Instructions to follow:
Below are the records; copy every line in them that holds the string "binding".

Material for the task:
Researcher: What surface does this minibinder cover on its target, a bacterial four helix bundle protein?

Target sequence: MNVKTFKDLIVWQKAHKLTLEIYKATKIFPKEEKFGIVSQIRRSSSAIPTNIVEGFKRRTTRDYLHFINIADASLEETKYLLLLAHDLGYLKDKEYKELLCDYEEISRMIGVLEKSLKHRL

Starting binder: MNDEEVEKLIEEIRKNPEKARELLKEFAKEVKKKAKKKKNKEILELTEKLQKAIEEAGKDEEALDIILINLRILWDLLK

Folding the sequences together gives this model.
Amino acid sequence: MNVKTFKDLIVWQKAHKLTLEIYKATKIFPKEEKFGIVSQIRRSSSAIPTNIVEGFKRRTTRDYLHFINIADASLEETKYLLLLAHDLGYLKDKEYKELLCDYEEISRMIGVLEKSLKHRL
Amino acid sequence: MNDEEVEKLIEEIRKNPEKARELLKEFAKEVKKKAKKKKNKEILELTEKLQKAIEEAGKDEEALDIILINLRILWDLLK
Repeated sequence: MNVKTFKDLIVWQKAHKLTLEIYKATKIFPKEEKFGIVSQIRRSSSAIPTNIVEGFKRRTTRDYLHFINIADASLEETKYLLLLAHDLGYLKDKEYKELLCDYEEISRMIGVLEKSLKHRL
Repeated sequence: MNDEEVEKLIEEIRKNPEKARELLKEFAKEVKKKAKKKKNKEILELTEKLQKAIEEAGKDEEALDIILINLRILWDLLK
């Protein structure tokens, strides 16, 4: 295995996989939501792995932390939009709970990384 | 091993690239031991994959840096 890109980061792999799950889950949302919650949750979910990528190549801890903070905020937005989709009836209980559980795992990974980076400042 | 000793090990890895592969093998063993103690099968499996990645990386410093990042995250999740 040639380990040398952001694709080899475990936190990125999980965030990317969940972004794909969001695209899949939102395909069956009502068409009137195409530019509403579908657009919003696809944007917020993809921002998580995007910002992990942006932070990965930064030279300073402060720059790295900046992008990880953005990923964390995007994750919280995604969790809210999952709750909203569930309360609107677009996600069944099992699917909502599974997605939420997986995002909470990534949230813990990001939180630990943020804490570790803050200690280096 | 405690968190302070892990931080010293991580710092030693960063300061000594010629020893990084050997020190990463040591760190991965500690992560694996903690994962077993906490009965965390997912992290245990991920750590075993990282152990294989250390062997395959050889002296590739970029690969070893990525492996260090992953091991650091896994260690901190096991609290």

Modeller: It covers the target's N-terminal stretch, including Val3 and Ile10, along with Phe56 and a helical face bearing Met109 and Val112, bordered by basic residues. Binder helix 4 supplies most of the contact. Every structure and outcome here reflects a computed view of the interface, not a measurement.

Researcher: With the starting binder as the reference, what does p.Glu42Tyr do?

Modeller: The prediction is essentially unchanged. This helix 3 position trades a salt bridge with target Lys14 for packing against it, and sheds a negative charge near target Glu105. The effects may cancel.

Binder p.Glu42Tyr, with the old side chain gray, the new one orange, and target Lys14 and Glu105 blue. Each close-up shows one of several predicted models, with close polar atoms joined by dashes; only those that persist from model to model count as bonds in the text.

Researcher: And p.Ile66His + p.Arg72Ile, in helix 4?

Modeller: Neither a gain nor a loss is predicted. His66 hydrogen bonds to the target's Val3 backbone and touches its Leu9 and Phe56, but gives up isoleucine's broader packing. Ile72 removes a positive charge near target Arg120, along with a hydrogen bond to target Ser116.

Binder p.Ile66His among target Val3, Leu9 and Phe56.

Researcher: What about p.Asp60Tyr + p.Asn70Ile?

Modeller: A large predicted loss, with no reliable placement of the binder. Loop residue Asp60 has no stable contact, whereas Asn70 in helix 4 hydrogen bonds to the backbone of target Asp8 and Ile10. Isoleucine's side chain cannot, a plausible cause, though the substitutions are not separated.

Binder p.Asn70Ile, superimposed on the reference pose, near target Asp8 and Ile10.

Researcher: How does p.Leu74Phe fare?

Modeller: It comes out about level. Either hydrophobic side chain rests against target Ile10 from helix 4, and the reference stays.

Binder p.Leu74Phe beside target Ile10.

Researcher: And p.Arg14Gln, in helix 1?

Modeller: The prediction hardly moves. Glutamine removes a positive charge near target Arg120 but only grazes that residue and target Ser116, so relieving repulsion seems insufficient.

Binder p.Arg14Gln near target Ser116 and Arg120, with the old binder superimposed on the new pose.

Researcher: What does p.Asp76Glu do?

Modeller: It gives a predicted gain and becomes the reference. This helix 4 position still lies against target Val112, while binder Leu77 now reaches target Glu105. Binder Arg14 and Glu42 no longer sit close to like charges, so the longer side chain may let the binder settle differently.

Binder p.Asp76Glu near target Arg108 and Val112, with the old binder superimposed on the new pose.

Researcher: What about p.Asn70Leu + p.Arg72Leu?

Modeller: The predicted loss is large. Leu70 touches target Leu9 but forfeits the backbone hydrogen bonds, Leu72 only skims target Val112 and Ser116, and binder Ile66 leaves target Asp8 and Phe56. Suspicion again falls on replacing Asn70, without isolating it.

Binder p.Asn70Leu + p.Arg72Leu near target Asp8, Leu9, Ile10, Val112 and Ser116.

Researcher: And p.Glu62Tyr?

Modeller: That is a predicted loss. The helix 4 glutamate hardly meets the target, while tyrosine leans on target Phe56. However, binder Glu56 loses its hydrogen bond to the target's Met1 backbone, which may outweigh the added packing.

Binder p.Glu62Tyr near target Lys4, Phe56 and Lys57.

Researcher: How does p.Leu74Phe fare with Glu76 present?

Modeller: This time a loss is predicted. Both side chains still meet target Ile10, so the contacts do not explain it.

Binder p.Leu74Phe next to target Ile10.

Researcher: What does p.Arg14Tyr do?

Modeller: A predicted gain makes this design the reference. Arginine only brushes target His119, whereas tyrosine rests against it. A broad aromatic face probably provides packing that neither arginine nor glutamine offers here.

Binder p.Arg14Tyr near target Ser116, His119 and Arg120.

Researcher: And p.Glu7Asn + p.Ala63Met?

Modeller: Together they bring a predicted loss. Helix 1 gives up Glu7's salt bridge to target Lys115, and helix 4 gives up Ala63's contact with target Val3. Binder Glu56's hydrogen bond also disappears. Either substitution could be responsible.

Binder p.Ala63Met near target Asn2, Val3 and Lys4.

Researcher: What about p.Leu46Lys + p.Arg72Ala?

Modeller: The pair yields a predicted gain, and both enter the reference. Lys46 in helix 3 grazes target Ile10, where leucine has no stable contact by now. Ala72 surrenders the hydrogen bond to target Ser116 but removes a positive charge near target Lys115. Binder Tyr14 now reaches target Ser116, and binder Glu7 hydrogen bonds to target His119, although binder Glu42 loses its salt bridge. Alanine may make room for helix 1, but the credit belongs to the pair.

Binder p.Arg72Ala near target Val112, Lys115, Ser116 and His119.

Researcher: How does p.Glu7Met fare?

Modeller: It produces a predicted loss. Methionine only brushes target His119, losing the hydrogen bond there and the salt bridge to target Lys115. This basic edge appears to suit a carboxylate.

--

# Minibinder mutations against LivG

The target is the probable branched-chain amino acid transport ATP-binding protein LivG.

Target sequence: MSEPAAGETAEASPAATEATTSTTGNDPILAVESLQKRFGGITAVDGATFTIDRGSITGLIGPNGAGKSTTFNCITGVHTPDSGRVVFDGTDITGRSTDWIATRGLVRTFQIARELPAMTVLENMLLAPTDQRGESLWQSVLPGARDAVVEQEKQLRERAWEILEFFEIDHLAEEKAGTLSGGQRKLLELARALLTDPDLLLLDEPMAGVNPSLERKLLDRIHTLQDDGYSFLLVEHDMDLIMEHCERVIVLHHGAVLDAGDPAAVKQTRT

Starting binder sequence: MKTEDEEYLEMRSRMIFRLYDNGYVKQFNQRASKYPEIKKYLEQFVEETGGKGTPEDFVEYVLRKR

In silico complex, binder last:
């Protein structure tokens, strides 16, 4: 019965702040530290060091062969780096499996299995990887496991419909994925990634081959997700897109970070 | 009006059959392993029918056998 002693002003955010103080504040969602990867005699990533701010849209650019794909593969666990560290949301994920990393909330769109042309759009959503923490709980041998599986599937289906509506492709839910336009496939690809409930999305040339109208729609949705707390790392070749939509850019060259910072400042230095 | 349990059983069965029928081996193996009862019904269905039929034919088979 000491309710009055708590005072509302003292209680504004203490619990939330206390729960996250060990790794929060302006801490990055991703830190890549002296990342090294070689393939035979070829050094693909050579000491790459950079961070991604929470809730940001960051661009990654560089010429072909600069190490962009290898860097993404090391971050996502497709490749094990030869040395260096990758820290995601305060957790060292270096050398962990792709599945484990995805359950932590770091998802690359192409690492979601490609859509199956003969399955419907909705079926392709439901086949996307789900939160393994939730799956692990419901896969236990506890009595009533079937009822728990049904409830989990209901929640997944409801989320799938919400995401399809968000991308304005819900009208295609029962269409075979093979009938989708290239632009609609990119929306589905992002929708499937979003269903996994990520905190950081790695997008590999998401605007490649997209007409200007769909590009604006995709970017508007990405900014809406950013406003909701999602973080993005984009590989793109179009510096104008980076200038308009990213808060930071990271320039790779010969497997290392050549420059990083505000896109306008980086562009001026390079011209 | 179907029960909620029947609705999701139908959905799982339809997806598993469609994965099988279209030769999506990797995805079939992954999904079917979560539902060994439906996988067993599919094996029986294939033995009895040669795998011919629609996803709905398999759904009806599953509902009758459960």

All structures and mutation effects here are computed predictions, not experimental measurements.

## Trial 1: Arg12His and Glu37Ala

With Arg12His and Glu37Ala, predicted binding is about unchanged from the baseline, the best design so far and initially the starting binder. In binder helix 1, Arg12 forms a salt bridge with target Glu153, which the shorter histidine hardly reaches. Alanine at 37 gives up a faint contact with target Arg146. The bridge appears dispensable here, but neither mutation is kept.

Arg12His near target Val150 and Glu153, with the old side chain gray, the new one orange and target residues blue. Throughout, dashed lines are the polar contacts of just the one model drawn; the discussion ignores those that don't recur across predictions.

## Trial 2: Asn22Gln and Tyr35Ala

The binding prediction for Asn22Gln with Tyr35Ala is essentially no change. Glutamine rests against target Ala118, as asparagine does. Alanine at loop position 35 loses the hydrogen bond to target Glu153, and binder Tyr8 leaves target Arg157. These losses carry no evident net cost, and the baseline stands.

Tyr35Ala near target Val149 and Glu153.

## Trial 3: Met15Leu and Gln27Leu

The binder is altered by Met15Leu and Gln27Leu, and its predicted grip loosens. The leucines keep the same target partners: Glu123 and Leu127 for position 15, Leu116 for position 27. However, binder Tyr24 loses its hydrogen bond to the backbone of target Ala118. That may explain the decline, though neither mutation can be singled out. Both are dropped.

Reply:
The target is the probable branched-chain amino acid transport ATP-binding protein LivG.
With Arg12His and Glu37Ala, predicted binding is about unchanged from the baseline, the best design so far and initially the starting binder. In binder helix 1, Arg12 forms a salt bridge with target Glu153, which the shorter histidine hardly reaches. Alanine at 37 gives up a faint contact with target Arg146. The bridge appears dispensable here, but neither mutation is kept.
The binding prediction for Asn22Gln with Tyr35Ala is essentially no change. Glutamine rests against target Ala118, as asparagine does. Alanine at loop position 35 loses the hydrogen bond to target Glu153, and binder Tyr8 leaves target Arg157. These losses carry no evident net cost, and the baseline stands.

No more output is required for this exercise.